Some say the rules, which often include banning hard liquor and happy hours, impede the growth of Westwood businesses.
Angus Beverly, the council’s student director, said he thinks fewer alcohol restrictions may generate economic growth in the Village, citing Culver City as an example of an area with many liquor licenses and thriving business.
“I am a firm believer that there are repercussions to regulating business,” Beverly said. “We have to be careful about creating a reputation for being nitpicky, because that will affect future business in the Village.”
Some council members said they are reluctant to support alcohol permits because the Village has an overconcentration of permits already.
“We are very hesitant to give full liquor to anyone we think should not be serving alcohol,” said Sandy Brown, the council’s vice president. “It’s a big responsibility. You need to show that you know how to manage what you are asking for.”
Business owners must apply for a California state liquor license and a city of Los Angeles conditional use permit through the Department of Alcoholic Beverage Control.
The council’s Land Use and Planning Committee evaluates the application, researches the establishment and presents its recommendation to the council to either oppose or support the request. Finally, the council votes as a whole and presents its recommendation to Los Angeles City Council Member Paul Koretz’s office, which makes the final decision about the permit.
“Although the council is strictly advisory, it carries a lot of weight,” Beverly said. “Nine times out of ten, the city follows our recommendation.”
Brown said the LUPC does not have a list of criteria businesses must fulfill to receive a permit. The committee visits the restaurant and considers its business plan, menu, location, size of the space, hours of operation and history of the establishment and owner.
SpireWorks, a doner kebab restaurant on Broxton Avenue, received its beer and wine permit last year despite the LUPC’s recommendation to oppose it. LUPC chair Connie Boukidis moved to oppose SpireWorks’ application in its July meeting, but the council voted to defeat the motion. Boukidis could not be reached for comment as to why she opposed the motion.

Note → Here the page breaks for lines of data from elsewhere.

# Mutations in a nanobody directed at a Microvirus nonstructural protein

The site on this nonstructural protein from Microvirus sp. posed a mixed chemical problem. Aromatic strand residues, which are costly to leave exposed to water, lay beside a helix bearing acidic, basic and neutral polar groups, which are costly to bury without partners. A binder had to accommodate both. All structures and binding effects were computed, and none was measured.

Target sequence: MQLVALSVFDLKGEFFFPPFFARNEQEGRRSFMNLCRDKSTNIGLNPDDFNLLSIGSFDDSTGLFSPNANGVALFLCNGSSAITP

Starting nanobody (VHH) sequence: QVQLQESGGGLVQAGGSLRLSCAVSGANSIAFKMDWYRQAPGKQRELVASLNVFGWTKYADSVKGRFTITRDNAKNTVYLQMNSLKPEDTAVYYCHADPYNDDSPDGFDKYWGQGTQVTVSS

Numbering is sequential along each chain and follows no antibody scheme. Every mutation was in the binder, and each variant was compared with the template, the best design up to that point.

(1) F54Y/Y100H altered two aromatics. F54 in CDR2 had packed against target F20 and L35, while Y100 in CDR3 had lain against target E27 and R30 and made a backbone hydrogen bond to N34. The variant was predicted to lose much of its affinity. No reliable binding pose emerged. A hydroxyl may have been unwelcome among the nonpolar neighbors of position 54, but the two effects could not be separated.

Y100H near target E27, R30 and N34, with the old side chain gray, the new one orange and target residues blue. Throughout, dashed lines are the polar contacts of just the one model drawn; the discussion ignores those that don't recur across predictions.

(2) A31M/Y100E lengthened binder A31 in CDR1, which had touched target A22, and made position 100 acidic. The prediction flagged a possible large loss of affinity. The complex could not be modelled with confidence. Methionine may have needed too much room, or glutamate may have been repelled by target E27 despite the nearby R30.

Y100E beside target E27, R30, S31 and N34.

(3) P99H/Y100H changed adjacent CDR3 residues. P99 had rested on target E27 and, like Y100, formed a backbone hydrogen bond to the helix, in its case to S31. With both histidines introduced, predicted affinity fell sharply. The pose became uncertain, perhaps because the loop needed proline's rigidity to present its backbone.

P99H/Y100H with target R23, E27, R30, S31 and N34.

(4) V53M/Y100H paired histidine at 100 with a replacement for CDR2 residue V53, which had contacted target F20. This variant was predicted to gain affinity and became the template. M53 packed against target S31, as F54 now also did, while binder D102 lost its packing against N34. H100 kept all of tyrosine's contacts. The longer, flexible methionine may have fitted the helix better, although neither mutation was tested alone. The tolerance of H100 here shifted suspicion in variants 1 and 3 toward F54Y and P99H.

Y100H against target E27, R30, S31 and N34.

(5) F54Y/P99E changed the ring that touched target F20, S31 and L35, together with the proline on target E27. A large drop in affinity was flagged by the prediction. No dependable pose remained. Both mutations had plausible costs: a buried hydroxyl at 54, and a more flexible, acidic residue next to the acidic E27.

Amir Rahimi, owner of D1 Café, a Mediterranean-Italian fusion restaurant that will open in March, applied for a full liquor license in October and is waiting for the city’s response. The neighborhood council originally supported the restaurant’s full alcohol permit application in November, but reversed its decision at its December meeting.
“He has never had a liquor license before, and he did not understand English,” Brown said. “We were concerned about that because it is his first experience selling alcohol.”
Council members believed he did not understand the responsibilities of selling alcohol close to a primary school, she said.
“I find it unfortunate and distasteful that a business owner’s language barrier is deemed reflective of his intelligence, ability to process information or ability to run a business,” she said.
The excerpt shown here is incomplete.